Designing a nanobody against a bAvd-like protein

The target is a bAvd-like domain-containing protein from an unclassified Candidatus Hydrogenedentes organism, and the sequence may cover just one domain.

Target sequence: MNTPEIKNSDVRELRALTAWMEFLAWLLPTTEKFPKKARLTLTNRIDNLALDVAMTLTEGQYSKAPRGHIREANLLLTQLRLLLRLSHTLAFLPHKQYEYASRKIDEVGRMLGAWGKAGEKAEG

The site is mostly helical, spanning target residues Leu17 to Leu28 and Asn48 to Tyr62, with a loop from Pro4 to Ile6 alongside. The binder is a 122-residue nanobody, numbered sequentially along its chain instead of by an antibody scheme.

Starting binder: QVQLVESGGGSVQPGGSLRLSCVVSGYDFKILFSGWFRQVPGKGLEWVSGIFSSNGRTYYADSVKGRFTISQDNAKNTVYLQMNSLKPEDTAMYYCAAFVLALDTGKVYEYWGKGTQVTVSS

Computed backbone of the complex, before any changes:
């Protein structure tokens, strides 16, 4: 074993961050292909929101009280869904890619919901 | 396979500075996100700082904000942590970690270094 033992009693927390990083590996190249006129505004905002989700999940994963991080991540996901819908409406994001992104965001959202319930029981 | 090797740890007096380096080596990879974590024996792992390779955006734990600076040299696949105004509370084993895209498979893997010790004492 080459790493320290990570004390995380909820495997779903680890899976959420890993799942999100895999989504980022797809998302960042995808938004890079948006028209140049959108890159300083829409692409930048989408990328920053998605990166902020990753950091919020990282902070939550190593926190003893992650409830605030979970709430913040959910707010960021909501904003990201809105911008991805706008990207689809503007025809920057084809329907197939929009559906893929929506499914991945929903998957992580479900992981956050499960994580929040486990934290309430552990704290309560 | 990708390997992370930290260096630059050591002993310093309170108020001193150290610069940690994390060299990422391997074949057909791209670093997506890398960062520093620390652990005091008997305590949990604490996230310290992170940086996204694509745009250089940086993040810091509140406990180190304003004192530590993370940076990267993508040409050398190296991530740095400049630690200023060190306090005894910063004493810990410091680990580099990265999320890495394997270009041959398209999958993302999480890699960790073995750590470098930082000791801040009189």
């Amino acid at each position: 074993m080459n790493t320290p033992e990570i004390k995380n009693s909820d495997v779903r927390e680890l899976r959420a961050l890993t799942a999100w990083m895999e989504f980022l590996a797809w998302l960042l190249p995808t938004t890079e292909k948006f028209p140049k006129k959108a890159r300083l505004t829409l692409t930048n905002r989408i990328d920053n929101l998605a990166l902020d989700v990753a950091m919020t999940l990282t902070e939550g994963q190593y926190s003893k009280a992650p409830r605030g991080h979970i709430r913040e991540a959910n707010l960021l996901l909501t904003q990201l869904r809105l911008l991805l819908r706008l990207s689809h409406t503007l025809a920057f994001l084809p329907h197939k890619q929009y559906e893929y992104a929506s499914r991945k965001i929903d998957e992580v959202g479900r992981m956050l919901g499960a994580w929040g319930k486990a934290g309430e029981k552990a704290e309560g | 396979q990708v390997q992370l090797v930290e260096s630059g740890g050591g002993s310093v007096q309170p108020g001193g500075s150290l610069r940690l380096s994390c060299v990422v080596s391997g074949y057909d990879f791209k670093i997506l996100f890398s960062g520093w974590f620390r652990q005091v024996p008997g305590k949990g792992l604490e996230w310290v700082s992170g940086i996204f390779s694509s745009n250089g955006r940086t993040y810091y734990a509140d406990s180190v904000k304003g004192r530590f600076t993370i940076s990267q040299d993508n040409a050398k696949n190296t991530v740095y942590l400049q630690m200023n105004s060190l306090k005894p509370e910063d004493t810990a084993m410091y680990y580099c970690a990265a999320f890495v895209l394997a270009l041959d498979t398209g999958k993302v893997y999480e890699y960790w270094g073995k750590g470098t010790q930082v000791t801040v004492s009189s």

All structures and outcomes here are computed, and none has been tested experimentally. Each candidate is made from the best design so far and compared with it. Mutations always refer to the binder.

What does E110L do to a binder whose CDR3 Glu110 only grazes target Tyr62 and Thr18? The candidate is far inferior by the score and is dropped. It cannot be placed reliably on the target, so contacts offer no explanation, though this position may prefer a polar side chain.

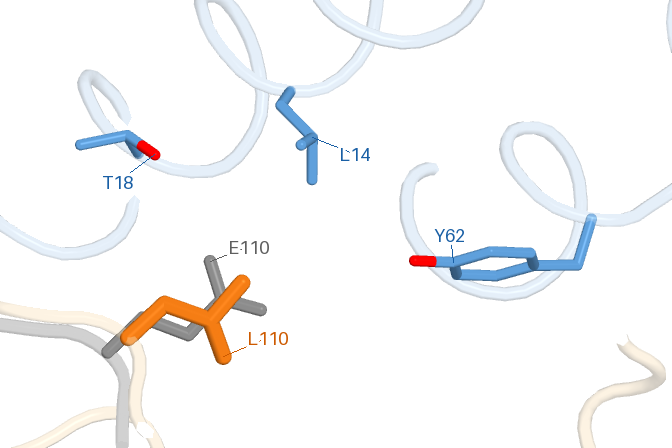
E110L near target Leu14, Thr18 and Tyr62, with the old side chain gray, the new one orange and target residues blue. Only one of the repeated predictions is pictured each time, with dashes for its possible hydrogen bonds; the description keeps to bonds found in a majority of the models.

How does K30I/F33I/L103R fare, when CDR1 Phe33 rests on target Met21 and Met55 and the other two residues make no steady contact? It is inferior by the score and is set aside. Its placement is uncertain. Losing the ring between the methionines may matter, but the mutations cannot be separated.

EXERCISE DIRECTIONS:
Each line holding "bAvd" should be copied from the material above.

SOLUTION TO THIS EXERCISE:
Designing a nanobody against a bAvd-like protein
The target is a bAvd-like domain-containing protein from an unclassified Candidatus Hydrogenedentes organism, and the sequence may cover just one domain.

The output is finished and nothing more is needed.